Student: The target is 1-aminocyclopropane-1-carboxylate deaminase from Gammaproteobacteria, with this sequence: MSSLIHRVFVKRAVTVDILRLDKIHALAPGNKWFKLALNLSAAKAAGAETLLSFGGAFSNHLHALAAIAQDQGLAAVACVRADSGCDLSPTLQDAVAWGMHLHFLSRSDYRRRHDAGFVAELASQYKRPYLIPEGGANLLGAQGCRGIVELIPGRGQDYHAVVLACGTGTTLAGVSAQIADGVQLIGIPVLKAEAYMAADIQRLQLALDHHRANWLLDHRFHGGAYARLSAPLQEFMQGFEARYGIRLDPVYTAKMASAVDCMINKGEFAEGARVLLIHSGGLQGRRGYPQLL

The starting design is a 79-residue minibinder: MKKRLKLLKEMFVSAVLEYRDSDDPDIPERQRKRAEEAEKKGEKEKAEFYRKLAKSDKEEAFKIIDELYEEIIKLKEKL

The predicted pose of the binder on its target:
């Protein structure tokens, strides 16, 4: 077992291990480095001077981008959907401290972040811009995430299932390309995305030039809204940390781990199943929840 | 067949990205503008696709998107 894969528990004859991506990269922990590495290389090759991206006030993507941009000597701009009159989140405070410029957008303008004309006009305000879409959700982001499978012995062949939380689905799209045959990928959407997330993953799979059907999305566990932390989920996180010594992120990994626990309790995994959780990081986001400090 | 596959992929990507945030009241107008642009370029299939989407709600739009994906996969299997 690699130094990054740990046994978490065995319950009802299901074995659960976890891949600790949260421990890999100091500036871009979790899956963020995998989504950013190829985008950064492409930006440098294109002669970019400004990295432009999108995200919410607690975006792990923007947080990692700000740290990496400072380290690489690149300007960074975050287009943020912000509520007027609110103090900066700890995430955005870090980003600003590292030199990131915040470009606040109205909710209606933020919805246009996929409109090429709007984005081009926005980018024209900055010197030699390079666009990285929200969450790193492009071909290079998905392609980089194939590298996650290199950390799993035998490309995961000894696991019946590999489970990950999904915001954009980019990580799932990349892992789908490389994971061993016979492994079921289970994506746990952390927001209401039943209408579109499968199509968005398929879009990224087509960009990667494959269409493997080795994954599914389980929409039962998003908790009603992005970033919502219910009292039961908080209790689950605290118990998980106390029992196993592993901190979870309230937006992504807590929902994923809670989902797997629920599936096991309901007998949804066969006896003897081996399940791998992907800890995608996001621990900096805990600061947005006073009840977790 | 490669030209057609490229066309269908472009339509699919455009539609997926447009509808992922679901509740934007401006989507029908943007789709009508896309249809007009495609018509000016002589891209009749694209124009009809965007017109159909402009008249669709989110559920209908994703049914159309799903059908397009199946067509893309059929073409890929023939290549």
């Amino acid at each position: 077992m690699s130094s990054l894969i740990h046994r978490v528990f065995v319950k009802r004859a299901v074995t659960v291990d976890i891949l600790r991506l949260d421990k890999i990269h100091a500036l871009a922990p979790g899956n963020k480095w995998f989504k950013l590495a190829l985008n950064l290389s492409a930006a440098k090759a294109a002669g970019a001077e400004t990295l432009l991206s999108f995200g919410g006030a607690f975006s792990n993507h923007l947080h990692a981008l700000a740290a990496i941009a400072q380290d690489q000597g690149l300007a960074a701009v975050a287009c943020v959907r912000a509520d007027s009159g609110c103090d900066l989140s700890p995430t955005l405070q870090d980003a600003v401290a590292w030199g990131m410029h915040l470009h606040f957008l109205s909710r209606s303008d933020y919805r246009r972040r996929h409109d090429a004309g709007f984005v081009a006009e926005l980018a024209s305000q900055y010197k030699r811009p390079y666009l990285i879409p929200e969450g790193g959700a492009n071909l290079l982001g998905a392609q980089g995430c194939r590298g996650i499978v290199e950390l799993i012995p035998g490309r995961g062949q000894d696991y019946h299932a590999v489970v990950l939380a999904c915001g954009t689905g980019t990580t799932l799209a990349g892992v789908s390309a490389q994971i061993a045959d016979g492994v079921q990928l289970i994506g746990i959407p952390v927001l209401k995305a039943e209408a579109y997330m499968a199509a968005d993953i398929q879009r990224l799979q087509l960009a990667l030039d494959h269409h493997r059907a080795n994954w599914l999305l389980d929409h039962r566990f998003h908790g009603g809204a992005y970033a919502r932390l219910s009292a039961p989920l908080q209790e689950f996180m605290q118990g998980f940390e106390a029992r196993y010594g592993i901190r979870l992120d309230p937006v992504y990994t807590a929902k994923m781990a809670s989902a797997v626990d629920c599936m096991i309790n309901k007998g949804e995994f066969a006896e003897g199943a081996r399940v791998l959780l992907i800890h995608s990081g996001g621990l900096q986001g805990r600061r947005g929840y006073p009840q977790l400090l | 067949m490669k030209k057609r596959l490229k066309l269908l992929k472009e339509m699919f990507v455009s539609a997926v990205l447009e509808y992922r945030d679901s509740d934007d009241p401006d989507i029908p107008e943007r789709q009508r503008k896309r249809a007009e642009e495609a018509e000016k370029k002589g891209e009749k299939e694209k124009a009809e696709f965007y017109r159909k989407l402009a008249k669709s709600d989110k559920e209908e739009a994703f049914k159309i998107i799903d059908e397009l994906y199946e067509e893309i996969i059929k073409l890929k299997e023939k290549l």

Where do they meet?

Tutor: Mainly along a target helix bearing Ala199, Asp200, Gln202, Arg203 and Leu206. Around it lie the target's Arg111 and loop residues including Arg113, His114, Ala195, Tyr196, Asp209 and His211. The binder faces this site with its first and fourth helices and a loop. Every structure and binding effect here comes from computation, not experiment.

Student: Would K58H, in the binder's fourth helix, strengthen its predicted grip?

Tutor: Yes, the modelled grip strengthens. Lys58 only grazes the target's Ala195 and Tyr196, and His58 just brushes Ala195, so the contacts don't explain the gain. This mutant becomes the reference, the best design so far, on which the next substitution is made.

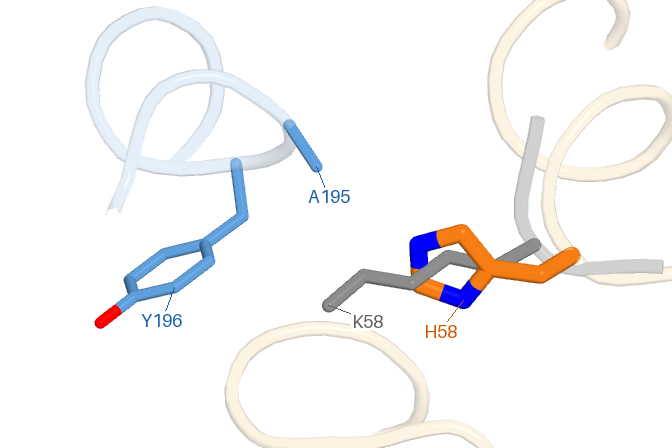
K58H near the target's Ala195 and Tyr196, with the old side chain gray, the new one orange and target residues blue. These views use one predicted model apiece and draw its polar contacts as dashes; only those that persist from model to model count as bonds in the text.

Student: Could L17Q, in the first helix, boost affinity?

_ _ _ _ _

» INSTRUCTIONS TO FOLLOW
For the entries above, please state how many lines contain the string "fourth"; give the number and nothing else.

» RESPONSE BOX
2